Prostate tumors express high levels of transforming growth factor‐β1 (TGF‐β1) and seem to acquire resistance to its antiproliferative effects with tumor progression. Moreover, TGF‐β1 could be involved in tumor‐promoting processes such as angiogenesis, cell migration, and immunosuppression.

Immunoreactivity for TGF‐β1 and its receptors type I and type II (TGFβ‐RI and TGFβ‐RII), tumor vascular count, and cell proliferation were studied in 73 cases of prostate cancer, diagnosed between 1975–1983 and followed with surveillance.

Patients with tumor overproduction of TGF‐β1 had shorter median cancer‐specific survival than patients with normal TGF‐β1 immunoreactivity (5.0 vs. 10 years, P = 0.006). Furthermore, increased TGF‐β1 staining was associated with tumor grade, high vascular counts, and metastasis (P = 0.02, 0.02, and 0.01, respectively).
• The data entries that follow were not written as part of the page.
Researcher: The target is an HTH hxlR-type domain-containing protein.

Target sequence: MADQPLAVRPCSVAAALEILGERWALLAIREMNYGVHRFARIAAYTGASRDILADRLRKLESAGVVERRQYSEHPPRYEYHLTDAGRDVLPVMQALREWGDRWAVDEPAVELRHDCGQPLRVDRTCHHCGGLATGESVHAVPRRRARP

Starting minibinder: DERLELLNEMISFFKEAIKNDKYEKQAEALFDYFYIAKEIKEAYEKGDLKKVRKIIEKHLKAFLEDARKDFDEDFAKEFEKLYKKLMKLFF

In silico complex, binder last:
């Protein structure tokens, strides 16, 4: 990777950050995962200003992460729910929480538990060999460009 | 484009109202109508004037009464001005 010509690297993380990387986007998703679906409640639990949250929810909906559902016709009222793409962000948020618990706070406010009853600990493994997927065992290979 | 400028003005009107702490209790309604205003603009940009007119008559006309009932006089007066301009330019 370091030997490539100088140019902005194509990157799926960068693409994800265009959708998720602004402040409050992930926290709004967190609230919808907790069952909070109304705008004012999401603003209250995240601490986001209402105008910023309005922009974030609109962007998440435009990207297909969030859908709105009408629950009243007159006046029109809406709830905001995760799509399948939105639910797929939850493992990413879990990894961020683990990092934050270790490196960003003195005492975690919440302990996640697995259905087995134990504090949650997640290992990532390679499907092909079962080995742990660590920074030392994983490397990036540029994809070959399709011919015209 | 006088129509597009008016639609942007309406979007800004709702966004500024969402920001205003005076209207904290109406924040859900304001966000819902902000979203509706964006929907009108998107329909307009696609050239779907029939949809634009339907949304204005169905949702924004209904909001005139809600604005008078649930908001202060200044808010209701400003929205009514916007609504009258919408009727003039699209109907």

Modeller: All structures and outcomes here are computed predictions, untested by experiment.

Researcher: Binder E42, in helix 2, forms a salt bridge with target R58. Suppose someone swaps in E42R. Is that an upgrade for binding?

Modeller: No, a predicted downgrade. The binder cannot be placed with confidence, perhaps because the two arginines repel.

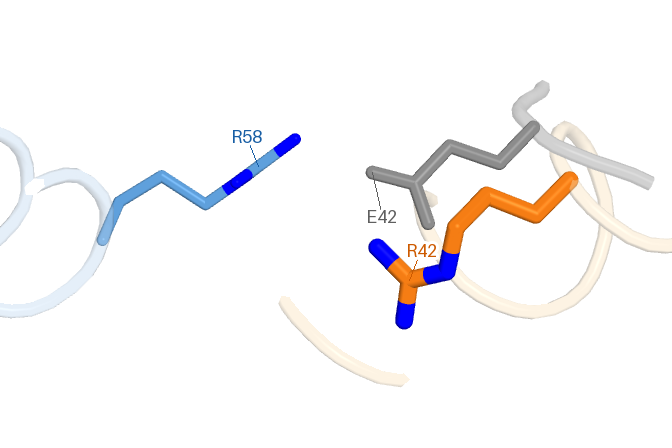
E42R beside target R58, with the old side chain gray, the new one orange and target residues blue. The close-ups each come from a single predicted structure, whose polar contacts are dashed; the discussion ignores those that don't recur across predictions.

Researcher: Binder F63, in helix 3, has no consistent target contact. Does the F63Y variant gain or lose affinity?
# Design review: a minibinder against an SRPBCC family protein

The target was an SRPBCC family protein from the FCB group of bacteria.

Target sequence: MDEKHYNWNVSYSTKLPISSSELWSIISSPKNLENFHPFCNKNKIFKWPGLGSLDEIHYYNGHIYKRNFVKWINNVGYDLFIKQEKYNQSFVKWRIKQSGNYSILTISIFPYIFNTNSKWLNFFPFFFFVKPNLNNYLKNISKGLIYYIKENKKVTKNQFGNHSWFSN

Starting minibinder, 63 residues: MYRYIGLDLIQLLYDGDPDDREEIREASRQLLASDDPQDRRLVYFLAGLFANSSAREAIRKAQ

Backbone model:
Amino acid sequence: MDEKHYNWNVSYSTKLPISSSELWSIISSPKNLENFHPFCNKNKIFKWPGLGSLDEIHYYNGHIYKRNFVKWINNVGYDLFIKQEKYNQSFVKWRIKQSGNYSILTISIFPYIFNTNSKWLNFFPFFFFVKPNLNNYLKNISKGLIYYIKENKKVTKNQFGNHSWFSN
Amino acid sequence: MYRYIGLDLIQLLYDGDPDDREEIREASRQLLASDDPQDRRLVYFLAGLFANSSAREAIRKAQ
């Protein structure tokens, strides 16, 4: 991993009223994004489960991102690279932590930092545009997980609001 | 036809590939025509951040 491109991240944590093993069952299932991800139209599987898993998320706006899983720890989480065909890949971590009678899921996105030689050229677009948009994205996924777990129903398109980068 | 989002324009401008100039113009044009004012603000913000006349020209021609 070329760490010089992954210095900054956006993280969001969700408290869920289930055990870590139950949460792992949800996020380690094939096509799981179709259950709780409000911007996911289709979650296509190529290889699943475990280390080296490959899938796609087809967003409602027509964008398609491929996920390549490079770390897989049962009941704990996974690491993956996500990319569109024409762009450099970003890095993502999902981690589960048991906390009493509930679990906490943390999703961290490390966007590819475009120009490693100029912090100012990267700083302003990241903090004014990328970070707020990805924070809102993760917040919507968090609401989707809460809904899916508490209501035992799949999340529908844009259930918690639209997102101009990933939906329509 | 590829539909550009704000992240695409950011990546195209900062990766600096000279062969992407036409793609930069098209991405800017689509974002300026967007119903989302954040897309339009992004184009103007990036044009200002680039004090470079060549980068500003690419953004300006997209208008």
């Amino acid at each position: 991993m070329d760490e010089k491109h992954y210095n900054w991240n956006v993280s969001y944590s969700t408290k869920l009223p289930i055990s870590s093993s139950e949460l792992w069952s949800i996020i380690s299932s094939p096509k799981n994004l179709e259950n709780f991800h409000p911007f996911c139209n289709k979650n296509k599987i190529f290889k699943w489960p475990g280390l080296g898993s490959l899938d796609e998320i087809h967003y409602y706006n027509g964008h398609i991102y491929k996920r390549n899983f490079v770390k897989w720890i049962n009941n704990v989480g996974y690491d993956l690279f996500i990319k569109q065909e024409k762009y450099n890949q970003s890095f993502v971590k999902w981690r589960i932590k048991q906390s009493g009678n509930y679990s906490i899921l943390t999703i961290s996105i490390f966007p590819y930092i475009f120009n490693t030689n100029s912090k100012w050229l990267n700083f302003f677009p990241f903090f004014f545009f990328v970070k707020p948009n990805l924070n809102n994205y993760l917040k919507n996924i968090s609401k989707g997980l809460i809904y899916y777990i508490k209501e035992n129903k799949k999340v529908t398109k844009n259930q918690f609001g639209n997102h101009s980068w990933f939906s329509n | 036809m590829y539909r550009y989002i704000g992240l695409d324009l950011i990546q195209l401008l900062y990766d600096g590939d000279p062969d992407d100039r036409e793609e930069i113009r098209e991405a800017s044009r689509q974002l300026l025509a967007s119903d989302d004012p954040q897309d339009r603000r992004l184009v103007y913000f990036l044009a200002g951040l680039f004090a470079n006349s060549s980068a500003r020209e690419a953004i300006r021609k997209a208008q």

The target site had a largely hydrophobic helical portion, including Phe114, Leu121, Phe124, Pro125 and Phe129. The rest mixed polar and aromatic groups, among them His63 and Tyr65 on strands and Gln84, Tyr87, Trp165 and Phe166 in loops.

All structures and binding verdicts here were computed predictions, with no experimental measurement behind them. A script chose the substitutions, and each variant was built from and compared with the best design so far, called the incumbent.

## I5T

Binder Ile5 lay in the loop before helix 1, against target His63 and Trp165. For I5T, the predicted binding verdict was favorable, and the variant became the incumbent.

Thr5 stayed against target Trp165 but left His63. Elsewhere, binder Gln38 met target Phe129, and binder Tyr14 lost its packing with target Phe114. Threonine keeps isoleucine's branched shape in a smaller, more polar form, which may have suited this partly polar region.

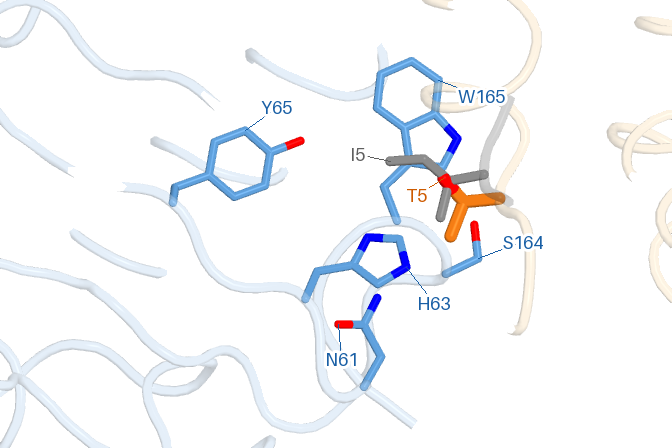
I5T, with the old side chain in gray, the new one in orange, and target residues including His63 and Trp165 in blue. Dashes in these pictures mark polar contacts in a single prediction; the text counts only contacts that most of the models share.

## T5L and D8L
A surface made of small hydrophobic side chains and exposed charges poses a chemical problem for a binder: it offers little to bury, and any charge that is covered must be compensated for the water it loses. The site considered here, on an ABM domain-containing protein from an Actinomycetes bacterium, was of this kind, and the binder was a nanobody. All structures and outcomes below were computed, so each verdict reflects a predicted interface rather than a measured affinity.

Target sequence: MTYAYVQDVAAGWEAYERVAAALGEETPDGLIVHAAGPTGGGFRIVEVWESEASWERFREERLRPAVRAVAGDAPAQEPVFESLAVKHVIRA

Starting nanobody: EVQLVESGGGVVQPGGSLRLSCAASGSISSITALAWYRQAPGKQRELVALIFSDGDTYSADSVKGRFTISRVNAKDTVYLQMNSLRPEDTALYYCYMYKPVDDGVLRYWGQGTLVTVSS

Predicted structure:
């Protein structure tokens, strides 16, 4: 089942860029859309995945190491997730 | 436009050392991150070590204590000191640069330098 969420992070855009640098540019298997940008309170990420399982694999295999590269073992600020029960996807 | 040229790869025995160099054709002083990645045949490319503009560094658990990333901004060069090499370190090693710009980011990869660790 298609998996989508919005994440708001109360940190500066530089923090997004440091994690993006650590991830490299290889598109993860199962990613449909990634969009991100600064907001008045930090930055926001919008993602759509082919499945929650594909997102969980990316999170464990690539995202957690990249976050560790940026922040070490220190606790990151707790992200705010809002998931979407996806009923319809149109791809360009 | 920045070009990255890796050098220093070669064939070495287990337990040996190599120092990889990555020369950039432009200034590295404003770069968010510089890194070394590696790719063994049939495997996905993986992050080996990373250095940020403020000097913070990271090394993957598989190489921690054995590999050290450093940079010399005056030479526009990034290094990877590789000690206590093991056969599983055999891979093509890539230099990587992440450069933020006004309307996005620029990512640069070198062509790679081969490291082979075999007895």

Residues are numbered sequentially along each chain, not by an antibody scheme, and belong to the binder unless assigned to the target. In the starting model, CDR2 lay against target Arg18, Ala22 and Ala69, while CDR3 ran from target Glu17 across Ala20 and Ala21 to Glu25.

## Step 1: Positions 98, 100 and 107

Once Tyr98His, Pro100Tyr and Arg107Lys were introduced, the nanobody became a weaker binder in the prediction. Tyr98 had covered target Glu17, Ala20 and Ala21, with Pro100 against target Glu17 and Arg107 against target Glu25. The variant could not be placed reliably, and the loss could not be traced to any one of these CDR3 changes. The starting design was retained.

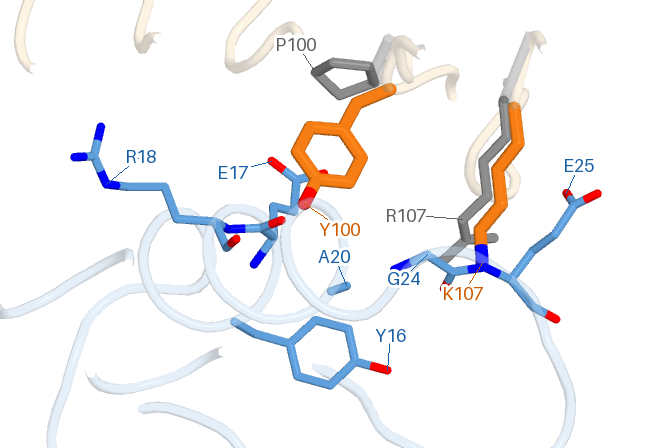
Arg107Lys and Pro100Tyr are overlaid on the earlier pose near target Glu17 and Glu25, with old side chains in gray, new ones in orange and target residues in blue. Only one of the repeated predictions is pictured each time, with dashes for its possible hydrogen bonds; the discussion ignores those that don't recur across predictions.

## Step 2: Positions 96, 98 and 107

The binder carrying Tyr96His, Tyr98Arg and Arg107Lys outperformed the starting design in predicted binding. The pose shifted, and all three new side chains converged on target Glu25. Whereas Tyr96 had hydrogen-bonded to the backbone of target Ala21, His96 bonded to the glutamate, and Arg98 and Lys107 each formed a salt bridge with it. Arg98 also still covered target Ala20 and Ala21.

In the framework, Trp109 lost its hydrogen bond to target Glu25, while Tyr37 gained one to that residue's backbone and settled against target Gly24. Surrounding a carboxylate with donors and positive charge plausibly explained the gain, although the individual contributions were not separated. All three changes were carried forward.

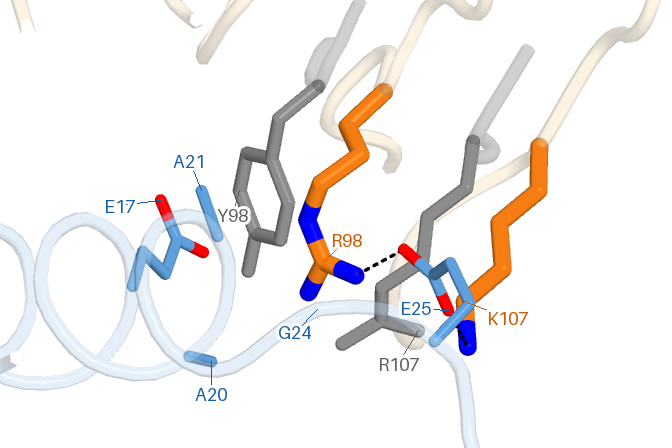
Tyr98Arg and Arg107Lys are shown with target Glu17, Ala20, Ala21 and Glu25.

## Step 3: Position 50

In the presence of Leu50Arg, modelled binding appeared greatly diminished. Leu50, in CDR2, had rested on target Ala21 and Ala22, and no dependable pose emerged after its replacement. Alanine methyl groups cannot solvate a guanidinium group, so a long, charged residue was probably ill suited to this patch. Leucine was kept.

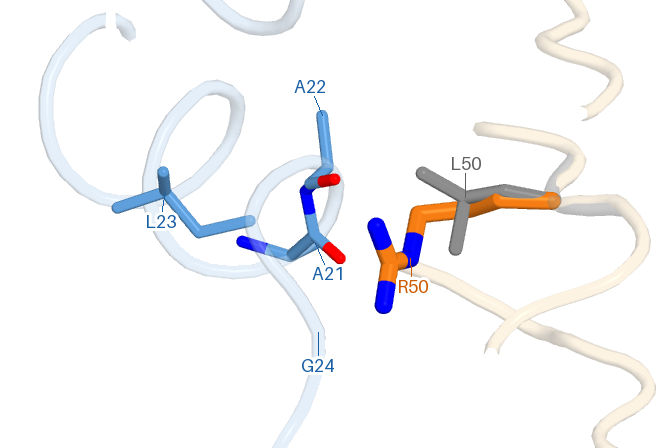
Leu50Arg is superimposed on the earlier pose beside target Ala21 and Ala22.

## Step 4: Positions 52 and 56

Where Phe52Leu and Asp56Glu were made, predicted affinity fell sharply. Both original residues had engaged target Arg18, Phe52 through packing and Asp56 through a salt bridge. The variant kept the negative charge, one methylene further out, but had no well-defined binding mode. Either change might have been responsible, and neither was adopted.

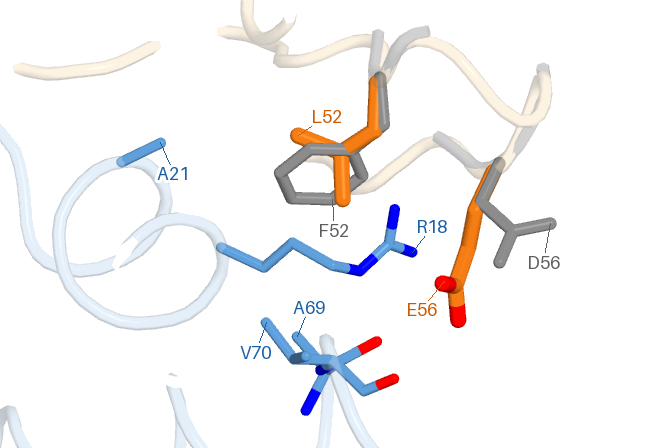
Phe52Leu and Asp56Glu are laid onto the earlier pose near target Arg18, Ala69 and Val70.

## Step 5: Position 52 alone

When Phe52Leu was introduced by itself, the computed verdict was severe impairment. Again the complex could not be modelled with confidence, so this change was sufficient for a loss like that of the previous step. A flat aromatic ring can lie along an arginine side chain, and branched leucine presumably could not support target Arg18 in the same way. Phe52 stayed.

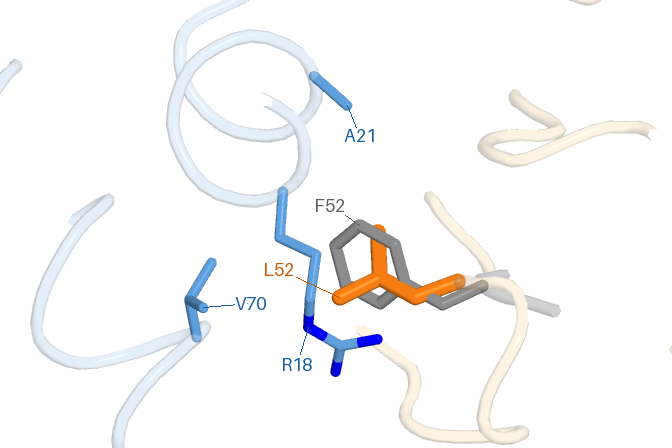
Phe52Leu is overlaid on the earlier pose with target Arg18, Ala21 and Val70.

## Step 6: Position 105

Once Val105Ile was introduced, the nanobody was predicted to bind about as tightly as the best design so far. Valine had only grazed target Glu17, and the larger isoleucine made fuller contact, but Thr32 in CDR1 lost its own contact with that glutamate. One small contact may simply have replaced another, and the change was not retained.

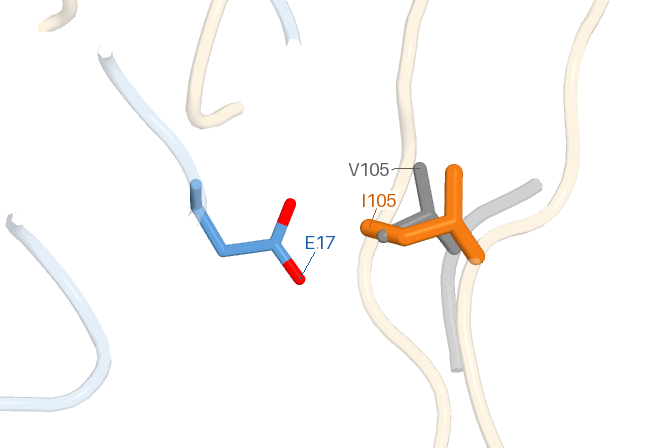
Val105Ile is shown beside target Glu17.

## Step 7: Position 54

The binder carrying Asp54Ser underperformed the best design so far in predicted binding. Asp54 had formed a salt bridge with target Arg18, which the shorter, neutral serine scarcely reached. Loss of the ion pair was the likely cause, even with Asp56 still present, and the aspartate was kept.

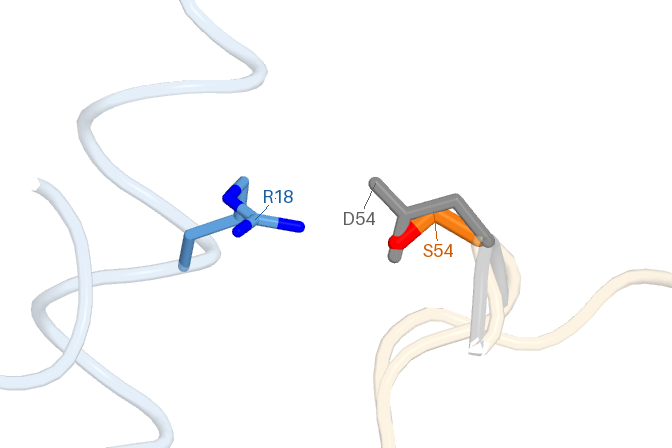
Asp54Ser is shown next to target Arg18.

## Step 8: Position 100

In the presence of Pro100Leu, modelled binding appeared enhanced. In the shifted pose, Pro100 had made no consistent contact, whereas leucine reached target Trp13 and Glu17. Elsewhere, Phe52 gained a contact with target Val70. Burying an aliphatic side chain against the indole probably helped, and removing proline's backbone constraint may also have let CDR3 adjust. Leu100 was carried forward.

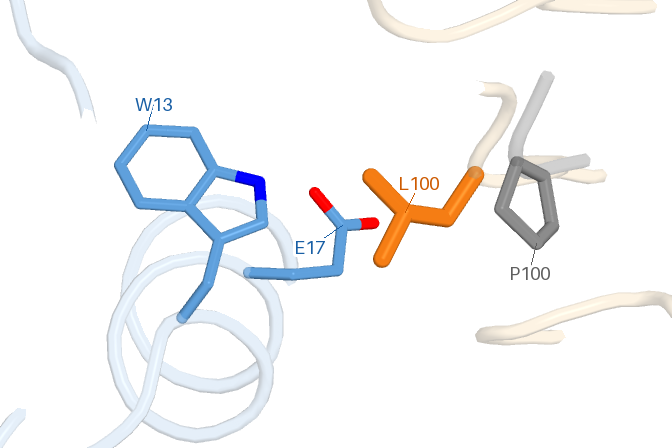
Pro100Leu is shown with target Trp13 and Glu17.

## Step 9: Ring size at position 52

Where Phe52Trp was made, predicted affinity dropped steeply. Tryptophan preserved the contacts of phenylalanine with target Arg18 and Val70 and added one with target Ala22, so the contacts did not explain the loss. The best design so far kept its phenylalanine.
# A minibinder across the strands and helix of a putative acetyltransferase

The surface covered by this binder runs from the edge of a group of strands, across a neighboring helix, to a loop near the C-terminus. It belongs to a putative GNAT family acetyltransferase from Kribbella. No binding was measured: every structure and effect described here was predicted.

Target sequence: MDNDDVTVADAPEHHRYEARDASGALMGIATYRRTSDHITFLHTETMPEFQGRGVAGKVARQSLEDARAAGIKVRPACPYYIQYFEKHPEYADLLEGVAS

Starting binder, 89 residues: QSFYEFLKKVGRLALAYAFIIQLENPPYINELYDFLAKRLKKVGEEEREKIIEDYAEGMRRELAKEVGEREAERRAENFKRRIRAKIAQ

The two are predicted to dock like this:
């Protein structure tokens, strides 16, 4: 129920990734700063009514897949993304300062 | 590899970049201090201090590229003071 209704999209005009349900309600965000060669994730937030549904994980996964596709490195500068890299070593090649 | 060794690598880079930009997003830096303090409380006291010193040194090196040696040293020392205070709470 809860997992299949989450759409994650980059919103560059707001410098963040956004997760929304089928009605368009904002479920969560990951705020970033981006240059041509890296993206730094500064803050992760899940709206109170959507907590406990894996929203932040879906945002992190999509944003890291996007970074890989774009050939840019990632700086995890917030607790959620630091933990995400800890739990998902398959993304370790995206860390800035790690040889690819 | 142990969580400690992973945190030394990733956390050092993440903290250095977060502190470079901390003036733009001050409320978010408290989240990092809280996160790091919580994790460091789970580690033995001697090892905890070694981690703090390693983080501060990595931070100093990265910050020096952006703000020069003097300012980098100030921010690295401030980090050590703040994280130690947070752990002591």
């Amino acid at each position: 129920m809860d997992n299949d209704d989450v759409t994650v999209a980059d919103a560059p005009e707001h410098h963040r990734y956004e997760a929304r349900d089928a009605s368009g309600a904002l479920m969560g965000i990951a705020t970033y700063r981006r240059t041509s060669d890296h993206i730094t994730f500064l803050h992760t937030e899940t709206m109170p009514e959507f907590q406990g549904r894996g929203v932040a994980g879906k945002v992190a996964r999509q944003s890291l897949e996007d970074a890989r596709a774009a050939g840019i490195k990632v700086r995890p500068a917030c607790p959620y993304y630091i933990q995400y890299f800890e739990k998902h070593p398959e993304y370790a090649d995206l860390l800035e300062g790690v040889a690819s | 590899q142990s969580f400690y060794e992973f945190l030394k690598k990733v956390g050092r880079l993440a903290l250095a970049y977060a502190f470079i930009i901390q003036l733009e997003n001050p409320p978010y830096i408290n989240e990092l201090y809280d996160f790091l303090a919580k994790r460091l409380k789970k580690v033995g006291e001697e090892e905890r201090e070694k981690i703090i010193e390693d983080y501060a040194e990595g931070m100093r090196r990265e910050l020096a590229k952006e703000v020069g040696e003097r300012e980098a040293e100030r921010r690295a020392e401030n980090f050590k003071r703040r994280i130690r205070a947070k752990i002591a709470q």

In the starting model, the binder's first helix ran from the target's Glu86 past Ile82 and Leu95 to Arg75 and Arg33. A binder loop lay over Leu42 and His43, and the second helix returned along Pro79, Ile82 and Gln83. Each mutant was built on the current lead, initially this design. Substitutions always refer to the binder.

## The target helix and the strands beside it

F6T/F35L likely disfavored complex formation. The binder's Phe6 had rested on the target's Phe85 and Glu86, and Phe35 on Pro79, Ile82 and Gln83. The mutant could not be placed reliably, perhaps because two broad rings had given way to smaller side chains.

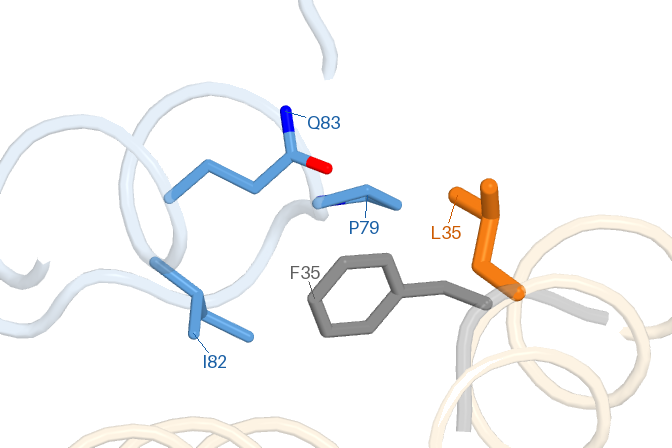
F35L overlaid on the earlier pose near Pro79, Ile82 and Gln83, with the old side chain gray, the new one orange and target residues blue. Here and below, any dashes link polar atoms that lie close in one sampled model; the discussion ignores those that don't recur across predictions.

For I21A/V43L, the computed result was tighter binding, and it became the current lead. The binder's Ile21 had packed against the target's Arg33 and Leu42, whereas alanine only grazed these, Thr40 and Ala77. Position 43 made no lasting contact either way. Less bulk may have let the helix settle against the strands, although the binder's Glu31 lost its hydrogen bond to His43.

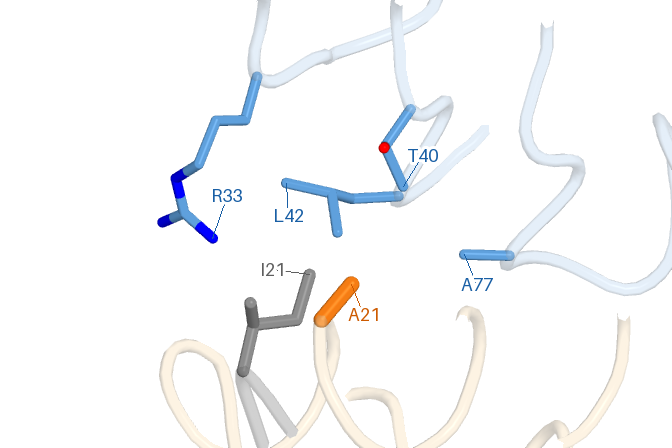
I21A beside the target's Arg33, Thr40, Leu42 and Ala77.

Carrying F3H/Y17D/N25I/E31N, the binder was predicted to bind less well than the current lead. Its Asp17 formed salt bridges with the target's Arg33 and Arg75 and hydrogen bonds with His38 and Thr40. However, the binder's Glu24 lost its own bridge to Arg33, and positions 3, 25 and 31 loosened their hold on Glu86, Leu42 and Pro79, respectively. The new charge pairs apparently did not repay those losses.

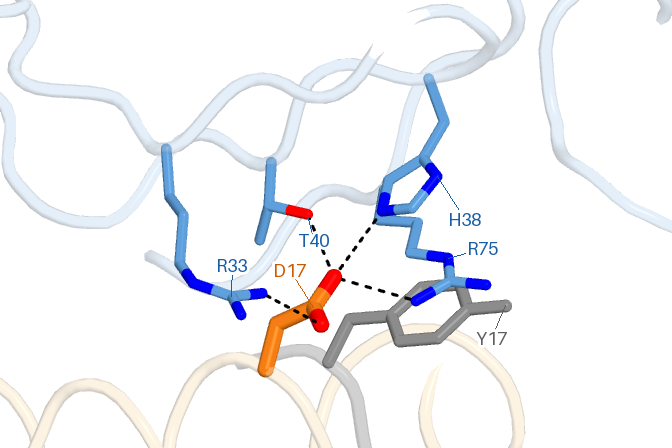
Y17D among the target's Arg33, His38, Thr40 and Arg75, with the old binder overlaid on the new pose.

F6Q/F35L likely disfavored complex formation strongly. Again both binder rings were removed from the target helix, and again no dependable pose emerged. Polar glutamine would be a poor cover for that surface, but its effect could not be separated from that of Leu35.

Patients with loss of tumor TGFβ‐RII expression in combination with TGF‐β1 overproduction showed particularly short survival (2.6 vs. 10 years, P = 0.0000), when compared to patients with normal immunoreactivity.

Overproduction of TGF‐β1 and loss of TGFβ‐RII expression are associated with poor clinical outcome in prostate cancer, and TGF‐β1 may promote tumor progression by stimulating angiogenesis and metastasis. Prostate 37:19–29, 1998. © 1998 Wiley‐Liss, Inc.